▶ **EXERCISE INSTRUCTIONS**
Go through the entries below and retype them exactly, omitting each picture.

Source data

[Start of section]

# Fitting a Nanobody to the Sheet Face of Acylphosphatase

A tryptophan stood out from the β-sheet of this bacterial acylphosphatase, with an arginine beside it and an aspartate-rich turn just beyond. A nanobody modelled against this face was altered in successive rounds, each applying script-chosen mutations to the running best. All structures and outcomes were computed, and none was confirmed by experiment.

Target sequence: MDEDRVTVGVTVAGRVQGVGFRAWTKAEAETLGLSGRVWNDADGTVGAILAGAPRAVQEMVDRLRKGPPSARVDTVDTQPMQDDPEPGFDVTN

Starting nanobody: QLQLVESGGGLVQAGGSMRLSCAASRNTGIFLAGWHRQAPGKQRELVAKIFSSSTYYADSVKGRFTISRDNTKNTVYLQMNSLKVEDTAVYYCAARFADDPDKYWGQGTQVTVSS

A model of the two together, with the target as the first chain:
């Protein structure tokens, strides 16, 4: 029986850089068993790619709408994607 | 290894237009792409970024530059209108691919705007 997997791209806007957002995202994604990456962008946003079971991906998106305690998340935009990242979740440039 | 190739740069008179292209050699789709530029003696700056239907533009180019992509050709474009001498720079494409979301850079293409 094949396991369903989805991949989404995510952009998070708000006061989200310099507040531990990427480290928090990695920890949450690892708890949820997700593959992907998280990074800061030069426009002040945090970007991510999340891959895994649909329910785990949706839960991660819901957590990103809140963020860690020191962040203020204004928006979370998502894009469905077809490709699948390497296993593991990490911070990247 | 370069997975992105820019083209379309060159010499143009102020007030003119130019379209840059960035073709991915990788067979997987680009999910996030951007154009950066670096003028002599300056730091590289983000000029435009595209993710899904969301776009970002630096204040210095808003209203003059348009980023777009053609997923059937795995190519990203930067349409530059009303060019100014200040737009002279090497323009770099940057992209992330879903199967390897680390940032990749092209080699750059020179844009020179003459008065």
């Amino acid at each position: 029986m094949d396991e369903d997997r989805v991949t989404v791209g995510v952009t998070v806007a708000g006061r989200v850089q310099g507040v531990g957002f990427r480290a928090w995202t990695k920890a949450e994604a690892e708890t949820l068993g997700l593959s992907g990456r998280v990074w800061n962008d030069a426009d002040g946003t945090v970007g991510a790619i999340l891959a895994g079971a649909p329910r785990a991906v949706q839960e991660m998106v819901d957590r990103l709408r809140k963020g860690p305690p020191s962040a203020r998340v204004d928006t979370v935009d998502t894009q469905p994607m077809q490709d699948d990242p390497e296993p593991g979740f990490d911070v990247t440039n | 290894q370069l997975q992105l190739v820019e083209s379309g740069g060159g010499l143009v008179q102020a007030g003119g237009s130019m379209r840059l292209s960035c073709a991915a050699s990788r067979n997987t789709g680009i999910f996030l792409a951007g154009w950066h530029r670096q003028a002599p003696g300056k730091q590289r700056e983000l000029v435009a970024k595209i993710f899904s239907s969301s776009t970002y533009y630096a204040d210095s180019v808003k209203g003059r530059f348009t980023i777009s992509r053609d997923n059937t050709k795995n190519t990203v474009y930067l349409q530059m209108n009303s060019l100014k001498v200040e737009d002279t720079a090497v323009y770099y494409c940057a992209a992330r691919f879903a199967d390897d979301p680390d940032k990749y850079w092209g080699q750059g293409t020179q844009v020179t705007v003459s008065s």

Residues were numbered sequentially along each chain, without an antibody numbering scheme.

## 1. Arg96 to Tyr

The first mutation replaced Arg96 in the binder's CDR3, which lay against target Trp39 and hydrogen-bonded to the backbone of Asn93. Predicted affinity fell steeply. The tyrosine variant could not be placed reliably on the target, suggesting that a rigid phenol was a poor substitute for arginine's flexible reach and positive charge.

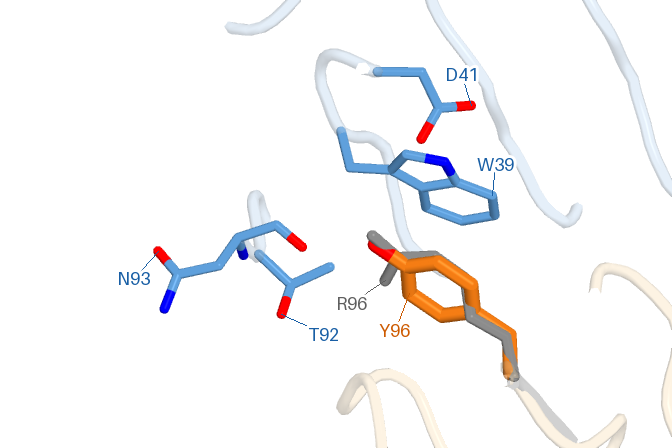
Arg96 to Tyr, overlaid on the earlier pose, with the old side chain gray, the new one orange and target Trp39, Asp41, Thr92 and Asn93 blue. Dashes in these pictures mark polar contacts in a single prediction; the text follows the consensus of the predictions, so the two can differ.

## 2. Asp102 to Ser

[End of section]

▶ **SOLUTION TO THIS EXERCISE**
# Fitting a Nanobody to the Sheet Face of Acylphosphatase

A tryptophan stood out from the β-sheet of this bacterial acylphosphatase, with an arginine beside it and an aspartate-rich turn just beyond. A nanobody modelled against this face was altered in successive rounds, each applying script-chosen mutations to the running best. All structures and outcomes were computed, and none was confirmed by experiment.

Target sequence: MDEDRVTVGVTVAGRVQGVGFRAWTKAEAETLGLSGRVWNDADGTVGAILAGAPRAVQEMVDRLRKGPPSARVDTVDTQPMQDDPEPGFDVTN

Starting nanobody: QLQLVESGGGLVQAGGSMRLSCAASRNTGIFLAGWHRQAPGKQRELVAKIFSSSTYYADSVKGRFTISRDNTKNTVYLQMNSLKVEDTAVYYCAARFADDPDKYWGQGTQVTVSS

A model of the two together, with the target as the first chain:
């Protein structure tokens, strides 16, 4: 029986850089068993790619709408994607 | 290894237009792409970024530059209108691919705007 997997791209806007957002995202994604990456962008946003079971991906998106305690998340935009990242979740440039 | 190739740069008179292209050699789709530029003696700056239907533009180019992509050709474009001498720079494409979301850079293409 094949396991369903989805991949989404995510952009998070708000006061989200310099507040531990990427480290928090990695920890949450690892708890949820997700593959992907998280990074800061030069426009002040945090970007991510999340891959895994649909329910785990949706839960991660819901957590990103809140963020860690020191962040203020204004928006979370998502894009469905077809490709699948390497296993593991990490911070990247 | 370069997975992105820019083209379309060159010499143009102020007030003119130019379209840059960035073709991915990788067979997987680009999910996030951007154009950066670096003028002599300056730091590289983000000029435009595209993710899904969301776009970002630096204040210095808003209203003059348009980023777009053609997923059937795995190519990203930067349409530059009303060019100014200040737009002279090497323009770099940057992209992330879903199967390897680390940032990749092209080699750059020179844009020179003459008065």
């Amino acid at each position: 029986m094949d396991e369903d997997r989805v991949t989404v791209g995510v952009t998070v806007a708000g006061r989200v850089q310099g507040v531990g957002f990427r480290a928090w995202t990695k920890a949450e994604a690892e708890t949820l068993g997700l593959s992907g990456r998280v990074w800061n962008d030069a426009d002040g946003t945090v970007g991510a790619i999340l891959a895994g079971a649909p329910r785990a991906v949706q839960e991660m998106v819901d957590r990103l709408r809140k963020g860690p305690p020191s962040a203020r998340v204004d928006t979370v935009d998502t894009q469905p994607m077809q490709d699948d990242p390497e296993p593991g979740f990490d911070v990247t440039n | 290894q370069l997975q992105l190739v820019e083209s379309g740069g060159g010499l143009v008179q102020a007030g003119g237009s130019m379209r840059l292209s960035c073709a991915a050699s990788r067979n997987t789709g680009i999910f996030l792409a951007g154009w950066h530029r670096q003028a002599p003696g300056k730091q590289r700056e983000l000029v435009a970024k595209i993710f899904s239907s969301s776009t970002y533009y630096a204040d210095s180019v808003k209203g003059r530059f348009t980023i777009s992509r053609d997923n059937t050709k795995n190519t990203v474009y930067l349409q530059m209108n009303s060019l100014k001498v200040e737009d002279t720079a090497v323009y770099y494409c940057a992209a992330r691919f879903a199967d390897d979301p680390d940032k990749y850079w092209g080699q750059g293409t020179q844009v020179t705007v003459s008065s």

Residues were numbered sequentially along each chain, without an antibody numbering scheme.

## 1. Arg96 to Tyr

The first mutation replaced Arg96 in the binder's CDR3, which lay against target Trp39 and hydrogen-bonded to the backbone of Asn93. Predicted affinity fell steeply. The tyrosine variant could not be placed reliably on the target, suggesting that a rigid phenol was a poor substitute for arginine's flexible reach and positive charge.

Arg96 to Tyr, overlaid on the earlier pose, with the old side chain gray, the new one orange and target Trp39, Asp41, Thr92 and Asn93 blue. Dashes in these pictures mark polar contacts in a single prediction; the text follows the consensus of the predictions, so the two can differ.

## 2. Asp102 to Ser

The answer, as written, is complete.